[Task goal] Across the whole listing, copy out every line that includes the string "this".

[Source information]

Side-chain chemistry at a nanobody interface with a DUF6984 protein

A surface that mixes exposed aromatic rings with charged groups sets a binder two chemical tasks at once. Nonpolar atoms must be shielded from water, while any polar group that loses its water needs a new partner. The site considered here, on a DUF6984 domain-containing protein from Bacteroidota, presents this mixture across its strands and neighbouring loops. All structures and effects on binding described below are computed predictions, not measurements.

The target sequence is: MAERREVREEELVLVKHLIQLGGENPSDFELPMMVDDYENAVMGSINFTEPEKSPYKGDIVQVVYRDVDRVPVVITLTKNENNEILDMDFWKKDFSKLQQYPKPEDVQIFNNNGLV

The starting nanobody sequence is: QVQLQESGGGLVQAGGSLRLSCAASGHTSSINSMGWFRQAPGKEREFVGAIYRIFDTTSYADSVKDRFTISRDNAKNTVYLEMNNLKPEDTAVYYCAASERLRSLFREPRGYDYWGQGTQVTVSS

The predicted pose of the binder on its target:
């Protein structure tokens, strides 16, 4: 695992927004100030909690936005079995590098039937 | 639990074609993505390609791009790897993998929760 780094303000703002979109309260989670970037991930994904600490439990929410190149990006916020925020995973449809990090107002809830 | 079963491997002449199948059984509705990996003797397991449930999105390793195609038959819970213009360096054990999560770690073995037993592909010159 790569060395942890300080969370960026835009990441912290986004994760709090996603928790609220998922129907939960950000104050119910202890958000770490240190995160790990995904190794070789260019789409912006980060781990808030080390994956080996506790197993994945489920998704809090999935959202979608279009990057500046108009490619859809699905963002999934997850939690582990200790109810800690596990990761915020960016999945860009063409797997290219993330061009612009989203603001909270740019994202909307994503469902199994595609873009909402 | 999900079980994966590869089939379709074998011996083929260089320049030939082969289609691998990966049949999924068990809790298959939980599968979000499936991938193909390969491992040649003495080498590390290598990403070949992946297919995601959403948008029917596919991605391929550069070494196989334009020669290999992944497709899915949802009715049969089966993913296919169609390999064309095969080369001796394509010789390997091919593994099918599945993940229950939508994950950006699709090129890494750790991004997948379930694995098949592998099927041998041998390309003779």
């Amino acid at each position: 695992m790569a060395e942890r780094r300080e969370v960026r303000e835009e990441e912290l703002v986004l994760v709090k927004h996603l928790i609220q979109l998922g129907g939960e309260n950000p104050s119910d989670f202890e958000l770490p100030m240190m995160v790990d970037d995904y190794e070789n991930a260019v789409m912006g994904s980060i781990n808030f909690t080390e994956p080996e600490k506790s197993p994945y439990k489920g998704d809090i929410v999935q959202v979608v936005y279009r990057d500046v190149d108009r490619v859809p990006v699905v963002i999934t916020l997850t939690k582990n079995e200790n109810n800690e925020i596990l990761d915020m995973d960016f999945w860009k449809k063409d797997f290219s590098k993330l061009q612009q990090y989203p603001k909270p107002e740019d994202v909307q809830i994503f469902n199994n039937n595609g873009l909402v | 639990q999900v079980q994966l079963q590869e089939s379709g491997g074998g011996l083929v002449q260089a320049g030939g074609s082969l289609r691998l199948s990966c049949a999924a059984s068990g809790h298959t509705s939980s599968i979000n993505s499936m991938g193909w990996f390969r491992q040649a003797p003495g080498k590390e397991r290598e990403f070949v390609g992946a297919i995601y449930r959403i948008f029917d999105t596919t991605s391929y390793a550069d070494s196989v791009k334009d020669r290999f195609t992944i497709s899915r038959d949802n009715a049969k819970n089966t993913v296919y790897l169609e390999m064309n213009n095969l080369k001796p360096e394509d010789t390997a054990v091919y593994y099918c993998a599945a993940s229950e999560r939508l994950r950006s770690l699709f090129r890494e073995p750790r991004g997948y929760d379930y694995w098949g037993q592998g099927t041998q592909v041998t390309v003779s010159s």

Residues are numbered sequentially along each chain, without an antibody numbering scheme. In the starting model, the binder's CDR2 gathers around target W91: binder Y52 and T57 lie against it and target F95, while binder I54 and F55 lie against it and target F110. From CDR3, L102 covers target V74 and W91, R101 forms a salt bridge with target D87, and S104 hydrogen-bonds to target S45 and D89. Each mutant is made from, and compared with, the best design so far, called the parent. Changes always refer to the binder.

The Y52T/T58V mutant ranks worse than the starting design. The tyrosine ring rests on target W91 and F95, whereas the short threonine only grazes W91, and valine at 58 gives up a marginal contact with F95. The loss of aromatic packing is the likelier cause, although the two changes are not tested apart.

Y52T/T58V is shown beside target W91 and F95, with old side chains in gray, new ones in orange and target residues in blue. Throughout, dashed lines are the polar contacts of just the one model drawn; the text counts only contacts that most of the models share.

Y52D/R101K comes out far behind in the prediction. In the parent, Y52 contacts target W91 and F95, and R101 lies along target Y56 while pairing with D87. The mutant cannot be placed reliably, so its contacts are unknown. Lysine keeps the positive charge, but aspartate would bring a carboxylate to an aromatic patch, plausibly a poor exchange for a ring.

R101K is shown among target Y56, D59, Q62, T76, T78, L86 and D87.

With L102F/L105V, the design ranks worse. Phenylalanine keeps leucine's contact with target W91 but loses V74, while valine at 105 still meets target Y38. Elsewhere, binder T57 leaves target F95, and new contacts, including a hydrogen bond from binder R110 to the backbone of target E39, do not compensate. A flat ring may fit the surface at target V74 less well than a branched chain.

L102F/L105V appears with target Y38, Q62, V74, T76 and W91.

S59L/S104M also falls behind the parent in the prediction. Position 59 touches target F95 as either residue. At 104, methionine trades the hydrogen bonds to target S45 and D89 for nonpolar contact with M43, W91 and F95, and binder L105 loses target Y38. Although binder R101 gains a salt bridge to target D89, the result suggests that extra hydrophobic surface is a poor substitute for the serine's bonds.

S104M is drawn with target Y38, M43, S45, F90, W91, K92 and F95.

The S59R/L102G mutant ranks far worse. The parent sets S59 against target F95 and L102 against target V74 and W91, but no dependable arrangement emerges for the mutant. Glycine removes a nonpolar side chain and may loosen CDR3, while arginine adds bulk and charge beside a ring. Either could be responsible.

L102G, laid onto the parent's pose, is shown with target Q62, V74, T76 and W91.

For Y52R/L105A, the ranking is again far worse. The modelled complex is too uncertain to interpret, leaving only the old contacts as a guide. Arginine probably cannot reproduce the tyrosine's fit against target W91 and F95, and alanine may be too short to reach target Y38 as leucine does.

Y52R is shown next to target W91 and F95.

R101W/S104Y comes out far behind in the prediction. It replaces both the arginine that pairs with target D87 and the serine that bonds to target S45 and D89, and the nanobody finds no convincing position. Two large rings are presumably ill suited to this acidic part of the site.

--

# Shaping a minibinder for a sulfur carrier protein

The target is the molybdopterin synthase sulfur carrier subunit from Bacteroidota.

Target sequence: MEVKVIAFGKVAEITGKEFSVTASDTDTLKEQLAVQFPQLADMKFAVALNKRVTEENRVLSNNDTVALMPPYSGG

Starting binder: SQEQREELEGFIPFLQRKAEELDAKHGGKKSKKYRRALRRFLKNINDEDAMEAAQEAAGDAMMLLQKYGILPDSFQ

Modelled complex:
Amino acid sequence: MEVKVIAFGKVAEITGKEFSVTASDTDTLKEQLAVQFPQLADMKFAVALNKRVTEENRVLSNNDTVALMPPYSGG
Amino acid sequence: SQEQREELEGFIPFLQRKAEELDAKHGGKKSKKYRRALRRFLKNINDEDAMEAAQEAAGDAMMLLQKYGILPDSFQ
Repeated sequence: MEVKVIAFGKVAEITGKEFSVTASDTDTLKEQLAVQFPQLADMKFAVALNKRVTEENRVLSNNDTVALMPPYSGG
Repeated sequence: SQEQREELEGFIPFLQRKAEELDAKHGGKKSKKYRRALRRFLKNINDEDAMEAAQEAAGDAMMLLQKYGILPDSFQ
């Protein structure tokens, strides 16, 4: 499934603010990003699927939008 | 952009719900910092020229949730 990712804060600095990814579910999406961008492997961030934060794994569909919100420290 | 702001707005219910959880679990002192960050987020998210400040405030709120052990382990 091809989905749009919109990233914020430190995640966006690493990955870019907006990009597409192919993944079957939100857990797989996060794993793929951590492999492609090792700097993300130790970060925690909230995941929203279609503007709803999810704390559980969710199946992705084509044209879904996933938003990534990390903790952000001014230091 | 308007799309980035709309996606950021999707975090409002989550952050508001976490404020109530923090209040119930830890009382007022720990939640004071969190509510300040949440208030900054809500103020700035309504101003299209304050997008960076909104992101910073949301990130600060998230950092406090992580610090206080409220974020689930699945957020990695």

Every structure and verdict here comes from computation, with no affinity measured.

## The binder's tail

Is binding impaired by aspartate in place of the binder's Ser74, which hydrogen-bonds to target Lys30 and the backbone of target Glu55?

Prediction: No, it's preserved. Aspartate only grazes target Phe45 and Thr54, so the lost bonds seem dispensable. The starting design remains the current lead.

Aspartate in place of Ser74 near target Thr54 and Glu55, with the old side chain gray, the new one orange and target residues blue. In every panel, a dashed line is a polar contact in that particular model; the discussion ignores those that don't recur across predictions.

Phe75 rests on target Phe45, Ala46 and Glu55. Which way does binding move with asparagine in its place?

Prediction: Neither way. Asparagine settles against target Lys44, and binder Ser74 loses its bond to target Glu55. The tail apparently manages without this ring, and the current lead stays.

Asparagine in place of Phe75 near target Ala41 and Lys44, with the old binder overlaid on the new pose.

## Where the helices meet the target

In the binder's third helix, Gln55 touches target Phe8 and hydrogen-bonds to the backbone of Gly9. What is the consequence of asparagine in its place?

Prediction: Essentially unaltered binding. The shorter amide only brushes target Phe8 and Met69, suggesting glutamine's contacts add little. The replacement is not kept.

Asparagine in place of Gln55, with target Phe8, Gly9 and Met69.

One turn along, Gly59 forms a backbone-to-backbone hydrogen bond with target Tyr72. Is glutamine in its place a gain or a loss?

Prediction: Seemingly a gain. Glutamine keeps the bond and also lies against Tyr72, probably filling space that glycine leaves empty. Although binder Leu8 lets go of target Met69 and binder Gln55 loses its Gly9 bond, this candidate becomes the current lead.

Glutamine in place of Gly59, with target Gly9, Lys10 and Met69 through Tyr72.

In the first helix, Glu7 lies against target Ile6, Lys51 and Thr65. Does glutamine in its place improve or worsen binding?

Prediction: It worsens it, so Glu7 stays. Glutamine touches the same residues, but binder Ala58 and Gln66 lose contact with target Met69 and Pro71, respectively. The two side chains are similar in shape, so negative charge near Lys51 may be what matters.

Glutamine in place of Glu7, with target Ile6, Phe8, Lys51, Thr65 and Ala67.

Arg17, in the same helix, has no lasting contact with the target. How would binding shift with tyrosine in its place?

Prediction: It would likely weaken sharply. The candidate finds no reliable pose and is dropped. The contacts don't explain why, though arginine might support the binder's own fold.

---

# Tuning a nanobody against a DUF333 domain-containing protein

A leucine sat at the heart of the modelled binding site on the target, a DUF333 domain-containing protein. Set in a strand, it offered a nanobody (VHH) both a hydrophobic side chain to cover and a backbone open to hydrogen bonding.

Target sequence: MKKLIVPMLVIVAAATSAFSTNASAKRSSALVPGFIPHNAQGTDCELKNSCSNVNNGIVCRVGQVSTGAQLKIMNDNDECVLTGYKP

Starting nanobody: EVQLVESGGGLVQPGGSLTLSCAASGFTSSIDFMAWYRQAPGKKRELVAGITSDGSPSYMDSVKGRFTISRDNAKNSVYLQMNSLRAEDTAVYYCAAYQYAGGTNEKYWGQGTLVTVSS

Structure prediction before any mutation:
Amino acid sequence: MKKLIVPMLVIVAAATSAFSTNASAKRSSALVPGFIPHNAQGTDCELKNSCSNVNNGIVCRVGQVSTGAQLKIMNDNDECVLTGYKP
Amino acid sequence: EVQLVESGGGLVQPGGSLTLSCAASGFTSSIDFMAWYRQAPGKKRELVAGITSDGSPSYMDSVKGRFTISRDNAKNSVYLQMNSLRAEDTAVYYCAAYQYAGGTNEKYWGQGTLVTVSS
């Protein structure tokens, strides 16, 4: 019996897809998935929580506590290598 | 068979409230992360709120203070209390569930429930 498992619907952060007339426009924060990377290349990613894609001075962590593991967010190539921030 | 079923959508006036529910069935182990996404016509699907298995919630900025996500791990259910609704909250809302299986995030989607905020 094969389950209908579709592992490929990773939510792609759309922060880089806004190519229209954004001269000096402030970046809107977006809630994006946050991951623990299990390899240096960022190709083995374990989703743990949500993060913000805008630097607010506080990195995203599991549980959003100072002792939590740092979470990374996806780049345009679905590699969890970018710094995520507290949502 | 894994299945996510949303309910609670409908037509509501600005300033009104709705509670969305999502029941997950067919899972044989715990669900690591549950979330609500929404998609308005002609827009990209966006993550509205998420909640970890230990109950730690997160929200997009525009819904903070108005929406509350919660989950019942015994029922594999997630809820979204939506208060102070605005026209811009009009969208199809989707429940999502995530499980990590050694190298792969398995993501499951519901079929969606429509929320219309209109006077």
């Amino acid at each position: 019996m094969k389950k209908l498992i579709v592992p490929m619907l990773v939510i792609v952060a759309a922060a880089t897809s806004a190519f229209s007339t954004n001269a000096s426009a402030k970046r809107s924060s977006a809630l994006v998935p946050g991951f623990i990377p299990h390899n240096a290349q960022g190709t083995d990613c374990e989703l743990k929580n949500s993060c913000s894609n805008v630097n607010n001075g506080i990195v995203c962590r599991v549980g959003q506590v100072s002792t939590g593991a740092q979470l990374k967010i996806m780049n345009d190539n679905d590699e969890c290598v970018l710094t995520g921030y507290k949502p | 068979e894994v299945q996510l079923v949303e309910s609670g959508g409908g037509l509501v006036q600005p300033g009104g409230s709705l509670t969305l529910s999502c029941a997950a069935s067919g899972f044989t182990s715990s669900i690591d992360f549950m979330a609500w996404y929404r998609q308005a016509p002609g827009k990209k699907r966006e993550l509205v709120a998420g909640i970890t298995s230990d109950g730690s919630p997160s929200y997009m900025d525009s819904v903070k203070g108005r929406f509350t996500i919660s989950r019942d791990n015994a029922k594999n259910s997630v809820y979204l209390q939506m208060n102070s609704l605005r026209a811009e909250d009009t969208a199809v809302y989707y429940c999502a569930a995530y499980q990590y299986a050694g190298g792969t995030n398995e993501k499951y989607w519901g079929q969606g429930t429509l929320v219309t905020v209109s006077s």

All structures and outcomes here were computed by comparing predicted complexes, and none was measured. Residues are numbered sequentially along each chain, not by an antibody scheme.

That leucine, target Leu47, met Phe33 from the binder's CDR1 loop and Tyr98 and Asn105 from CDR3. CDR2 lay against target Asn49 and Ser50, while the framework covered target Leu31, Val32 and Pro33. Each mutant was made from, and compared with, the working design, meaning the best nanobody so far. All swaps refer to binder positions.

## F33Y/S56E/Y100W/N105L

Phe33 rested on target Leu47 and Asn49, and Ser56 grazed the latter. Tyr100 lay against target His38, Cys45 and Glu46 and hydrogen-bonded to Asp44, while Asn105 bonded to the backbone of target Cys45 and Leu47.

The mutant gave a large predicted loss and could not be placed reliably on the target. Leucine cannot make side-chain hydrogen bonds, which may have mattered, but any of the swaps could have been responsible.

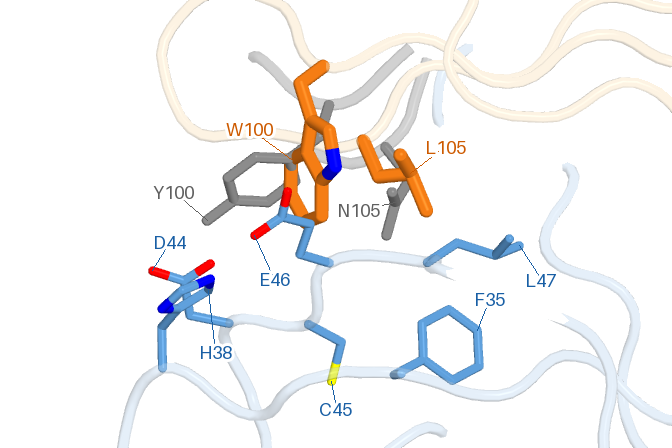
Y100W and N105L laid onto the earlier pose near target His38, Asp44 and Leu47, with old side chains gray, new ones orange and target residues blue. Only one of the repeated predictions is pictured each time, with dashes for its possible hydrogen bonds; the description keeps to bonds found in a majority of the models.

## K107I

[Exercise solution]
A surface that mixes exposed aromatic rings with charged groups sets a binder two chemical tasks at once. Nonpolar atoms must be shielded from water, while any polar group that loses its water needs a new partner. The site considered here, on a DUF6984 domain-containing protein from Bacteroidota, presents this mixture across its strands and neighbouring loops. All structures and effects on binding described below are computed predictions, not measurements.
R101W/S104Y comes out far behind in the prediction. It replaces both the arginine that pairs with target D87 and the serine that bonds to target S45 and D89, and the nanobody finds no convincing position. Two large rings are presumably ill suited to this acidic part of the site.
Prediction: Neither way. Asparagine settles against target Lys44, and binder Ser74 loses its bond to target Glu55. The tail apparently manages without this ring, and the current lead stays.
Prediction: Seemingly a gain. Glutamine keeps the bond and also lies against Tyr72, probably filling space that glycine leaves empty. Although binder Leu8 lets go of target Met69 and binder Gln55 loses its Gly9 bond, this candidate becomes the current lead.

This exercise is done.